In connection with the private placement, Mr. Vic Alboini, Chairman and Chief Executive Officer and a significant shareholder of the Company, sold an aggregate of 601,272 common shares at $0.33 per share pursuant to a "gypsy swap" in pre-arranged trades over the facilities of the Toronto Stock Exchange, and subsequently bought the same number of Units under the private placement. Mr. Alboini transferred an aggregate of 255,636 warrants to the applicable counterparties to the pre-arranged trades for no additional consideration pursuant to applicable prospectus and registration exemptions. Mr. Alboini also subscribed for an additional 606,060 Units under the private placement through Stature Inc., Mr. Alboini's wholly-owned investment company.

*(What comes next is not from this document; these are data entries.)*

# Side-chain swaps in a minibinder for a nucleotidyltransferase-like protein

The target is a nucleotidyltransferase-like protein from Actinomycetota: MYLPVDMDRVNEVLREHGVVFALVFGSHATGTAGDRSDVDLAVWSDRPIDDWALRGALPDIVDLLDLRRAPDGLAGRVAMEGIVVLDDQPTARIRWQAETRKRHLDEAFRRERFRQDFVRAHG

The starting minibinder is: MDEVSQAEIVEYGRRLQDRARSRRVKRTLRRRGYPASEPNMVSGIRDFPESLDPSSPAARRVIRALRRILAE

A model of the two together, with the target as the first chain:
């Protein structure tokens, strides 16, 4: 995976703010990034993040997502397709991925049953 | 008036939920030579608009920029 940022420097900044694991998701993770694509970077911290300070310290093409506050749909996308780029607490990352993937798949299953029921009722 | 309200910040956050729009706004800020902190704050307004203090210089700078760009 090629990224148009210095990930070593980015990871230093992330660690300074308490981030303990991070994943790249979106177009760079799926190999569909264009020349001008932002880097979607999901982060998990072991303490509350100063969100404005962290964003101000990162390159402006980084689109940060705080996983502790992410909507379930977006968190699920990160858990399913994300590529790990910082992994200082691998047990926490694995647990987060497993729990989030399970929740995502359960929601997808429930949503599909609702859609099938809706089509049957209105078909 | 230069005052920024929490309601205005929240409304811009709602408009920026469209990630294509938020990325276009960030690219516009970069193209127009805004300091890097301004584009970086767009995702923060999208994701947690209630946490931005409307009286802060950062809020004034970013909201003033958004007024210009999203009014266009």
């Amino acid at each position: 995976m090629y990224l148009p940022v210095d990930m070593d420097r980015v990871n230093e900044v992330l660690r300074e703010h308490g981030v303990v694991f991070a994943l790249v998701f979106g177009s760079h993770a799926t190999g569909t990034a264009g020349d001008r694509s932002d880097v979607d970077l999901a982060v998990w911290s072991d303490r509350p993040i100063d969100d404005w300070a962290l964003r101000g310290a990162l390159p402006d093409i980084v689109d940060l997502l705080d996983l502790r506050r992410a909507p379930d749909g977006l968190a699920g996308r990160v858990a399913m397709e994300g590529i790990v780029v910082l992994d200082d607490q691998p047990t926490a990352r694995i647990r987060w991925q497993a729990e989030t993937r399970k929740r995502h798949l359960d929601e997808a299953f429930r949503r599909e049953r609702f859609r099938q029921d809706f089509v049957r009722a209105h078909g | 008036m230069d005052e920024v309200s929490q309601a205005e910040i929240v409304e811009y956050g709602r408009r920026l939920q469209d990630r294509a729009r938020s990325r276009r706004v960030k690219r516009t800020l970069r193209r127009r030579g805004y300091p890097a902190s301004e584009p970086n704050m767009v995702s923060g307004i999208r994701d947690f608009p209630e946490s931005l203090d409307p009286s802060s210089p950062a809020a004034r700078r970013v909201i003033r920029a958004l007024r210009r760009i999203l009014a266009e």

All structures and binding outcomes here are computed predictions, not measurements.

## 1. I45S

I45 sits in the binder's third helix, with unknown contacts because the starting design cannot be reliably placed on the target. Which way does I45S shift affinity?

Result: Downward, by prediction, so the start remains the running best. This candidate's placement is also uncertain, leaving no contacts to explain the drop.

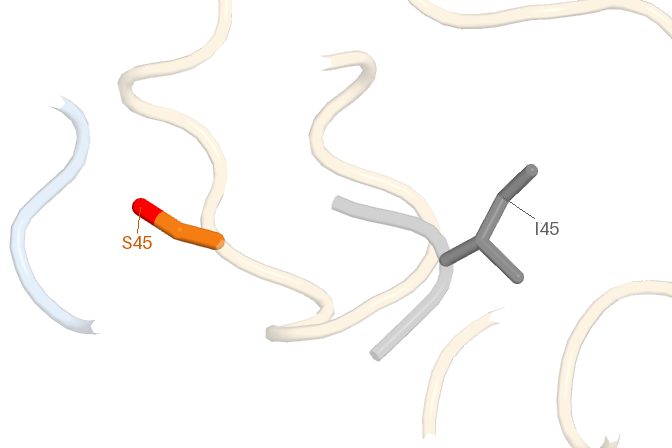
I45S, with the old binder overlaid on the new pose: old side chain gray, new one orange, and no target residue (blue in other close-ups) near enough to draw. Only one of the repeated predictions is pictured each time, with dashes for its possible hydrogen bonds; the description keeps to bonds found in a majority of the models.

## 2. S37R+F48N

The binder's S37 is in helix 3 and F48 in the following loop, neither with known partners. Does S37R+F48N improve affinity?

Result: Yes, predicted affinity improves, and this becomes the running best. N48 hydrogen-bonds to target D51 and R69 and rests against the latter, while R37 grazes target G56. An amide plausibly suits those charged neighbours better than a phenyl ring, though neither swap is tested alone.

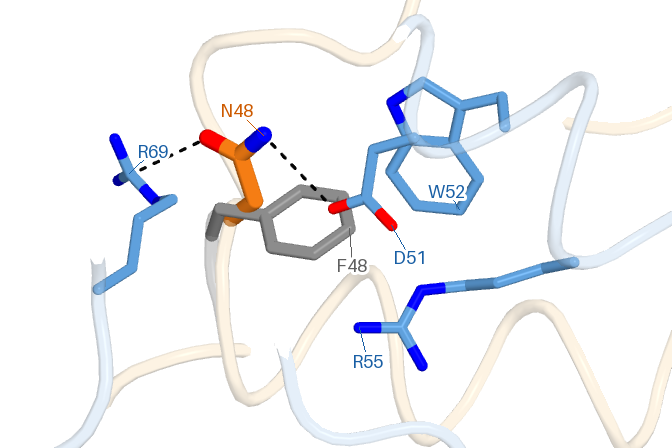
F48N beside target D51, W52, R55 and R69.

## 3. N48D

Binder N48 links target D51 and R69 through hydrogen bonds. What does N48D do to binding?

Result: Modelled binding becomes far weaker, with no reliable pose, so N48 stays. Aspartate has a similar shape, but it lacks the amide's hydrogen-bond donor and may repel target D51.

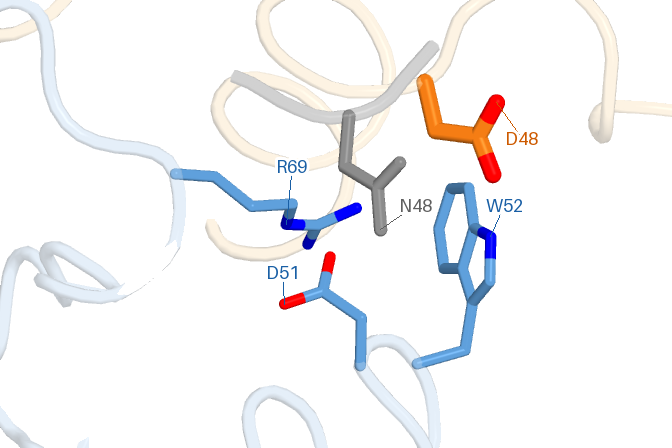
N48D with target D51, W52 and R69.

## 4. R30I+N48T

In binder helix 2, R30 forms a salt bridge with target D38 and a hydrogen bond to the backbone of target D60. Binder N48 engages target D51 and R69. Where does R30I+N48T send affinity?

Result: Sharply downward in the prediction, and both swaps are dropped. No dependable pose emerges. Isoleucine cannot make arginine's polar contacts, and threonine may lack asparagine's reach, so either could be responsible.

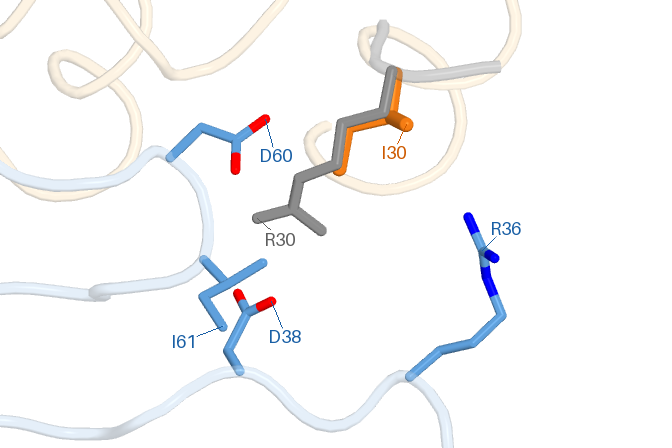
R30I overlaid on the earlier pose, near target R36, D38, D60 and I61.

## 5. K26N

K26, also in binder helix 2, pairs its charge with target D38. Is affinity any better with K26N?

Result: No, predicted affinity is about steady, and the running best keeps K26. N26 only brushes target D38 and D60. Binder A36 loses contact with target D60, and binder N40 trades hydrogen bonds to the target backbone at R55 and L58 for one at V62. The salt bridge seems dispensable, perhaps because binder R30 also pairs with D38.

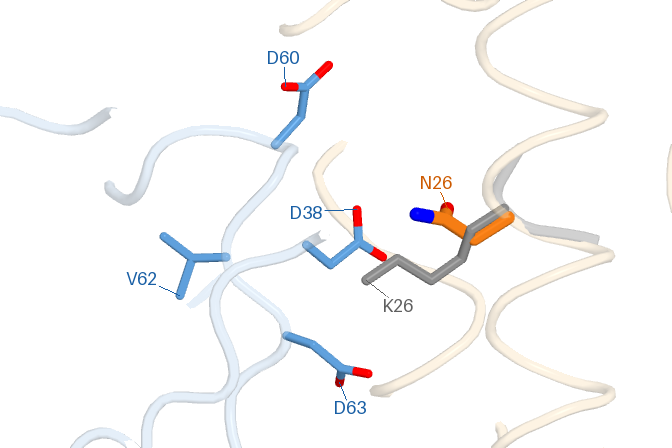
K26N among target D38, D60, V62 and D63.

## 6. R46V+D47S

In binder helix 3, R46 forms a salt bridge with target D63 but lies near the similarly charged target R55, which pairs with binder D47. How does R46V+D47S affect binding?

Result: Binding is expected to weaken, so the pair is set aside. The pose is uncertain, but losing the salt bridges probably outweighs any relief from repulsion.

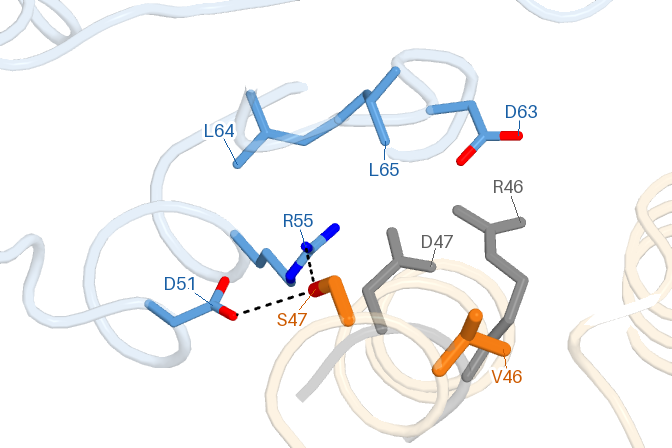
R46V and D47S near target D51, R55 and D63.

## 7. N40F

The net effect of the transactions is that Mr. Alboini's direct and indirect ownership of common shares of the Company increased by 606,060 and Mr. Alboini acquired 303,030 Northern warrants, all of which were acquired for investment purposes. The Units were acquired on a private placement basis at a price of $0.33 per Unit. Combined with the Northern common shares previously owned, Mr. Alboini now owns or has control or direction over an aggregate of 4,293,290 common shares, representing approximately 36.3% of the total issued common shares of Northern. Depending on market and other conditions, Mr. Alboini may, directly or indirectly, acquire beneficial ownership of, or control or direction over, additional common shares of Northern, through market transactions, private agreements or otherwise, in accordance with applicable securities legislation. Depending on market and other conditions, Mr. Alboini may sell any or all of his common shares of the Company.

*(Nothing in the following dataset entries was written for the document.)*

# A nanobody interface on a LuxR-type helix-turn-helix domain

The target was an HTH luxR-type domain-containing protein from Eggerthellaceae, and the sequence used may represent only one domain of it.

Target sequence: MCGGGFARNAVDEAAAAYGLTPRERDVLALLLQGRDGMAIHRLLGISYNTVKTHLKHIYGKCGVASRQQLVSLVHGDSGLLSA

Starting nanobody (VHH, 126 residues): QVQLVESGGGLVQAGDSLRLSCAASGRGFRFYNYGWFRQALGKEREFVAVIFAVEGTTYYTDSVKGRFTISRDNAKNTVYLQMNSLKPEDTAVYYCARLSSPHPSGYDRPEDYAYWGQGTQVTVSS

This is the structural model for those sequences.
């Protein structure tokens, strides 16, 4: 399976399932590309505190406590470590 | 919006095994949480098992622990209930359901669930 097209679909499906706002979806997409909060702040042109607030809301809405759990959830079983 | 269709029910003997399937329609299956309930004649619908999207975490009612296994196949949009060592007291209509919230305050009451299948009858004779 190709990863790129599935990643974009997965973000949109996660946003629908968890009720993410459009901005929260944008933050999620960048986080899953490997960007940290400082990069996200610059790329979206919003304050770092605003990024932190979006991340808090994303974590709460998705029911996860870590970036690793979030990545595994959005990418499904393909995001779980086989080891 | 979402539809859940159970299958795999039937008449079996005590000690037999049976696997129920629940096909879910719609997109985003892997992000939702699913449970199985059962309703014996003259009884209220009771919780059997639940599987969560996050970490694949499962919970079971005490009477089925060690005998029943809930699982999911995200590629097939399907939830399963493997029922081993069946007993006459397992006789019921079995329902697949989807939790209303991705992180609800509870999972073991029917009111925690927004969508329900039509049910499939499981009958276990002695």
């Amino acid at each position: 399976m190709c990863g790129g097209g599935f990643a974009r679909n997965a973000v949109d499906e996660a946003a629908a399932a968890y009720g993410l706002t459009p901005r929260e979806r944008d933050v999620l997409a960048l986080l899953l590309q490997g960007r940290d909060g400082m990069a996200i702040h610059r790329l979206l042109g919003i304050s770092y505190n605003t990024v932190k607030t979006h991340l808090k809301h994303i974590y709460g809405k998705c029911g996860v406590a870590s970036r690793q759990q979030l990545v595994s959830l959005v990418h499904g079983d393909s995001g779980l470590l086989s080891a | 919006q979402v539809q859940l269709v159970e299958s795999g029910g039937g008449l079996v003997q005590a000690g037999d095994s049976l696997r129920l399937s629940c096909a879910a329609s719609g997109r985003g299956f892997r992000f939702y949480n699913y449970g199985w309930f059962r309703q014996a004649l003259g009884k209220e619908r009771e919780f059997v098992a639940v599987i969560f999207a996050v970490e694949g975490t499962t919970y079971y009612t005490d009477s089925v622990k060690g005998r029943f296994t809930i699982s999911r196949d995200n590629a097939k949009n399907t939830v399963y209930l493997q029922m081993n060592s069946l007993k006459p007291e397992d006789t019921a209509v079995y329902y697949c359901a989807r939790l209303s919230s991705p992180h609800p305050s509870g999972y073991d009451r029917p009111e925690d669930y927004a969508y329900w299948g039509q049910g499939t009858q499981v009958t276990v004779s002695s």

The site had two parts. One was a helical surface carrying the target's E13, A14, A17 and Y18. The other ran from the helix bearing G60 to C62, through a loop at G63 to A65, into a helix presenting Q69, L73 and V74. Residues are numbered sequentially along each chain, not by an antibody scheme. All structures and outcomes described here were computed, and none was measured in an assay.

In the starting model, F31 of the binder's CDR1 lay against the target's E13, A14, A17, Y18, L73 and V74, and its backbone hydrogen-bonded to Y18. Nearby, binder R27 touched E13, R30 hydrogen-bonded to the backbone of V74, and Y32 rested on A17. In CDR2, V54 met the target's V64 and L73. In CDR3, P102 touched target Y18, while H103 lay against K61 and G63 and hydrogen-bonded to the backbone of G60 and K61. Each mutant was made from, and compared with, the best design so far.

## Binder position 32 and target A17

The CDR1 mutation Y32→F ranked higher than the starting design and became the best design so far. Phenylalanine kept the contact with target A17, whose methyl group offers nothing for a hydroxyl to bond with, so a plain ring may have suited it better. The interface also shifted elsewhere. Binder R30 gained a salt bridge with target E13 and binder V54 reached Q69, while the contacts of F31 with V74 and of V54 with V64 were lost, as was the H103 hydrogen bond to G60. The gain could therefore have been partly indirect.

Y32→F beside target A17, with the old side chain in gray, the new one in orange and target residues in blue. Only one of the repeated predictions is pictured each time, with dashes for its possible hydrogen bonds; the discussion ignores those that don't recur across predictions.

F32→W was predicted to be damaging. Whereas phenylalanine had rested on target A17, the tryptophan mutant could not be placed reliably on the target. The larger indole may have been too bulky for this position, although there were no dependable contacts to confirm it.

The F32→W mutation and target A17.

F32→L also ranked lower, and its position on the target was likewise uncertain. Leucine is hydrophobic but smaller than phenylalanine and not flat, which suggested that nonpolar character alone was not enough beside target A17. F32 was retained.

All securities issued by the Company in the private placement are subject to a four-month hold period expiring on July 31, 2010. This private placement is subject to final acceptance of the Toronto Stock Exchange.
Northern wholly owns Northern Securities, a full service investment dealer that provides financial advisory services to retail and institutional clients and investment banking services to small capitalization companies.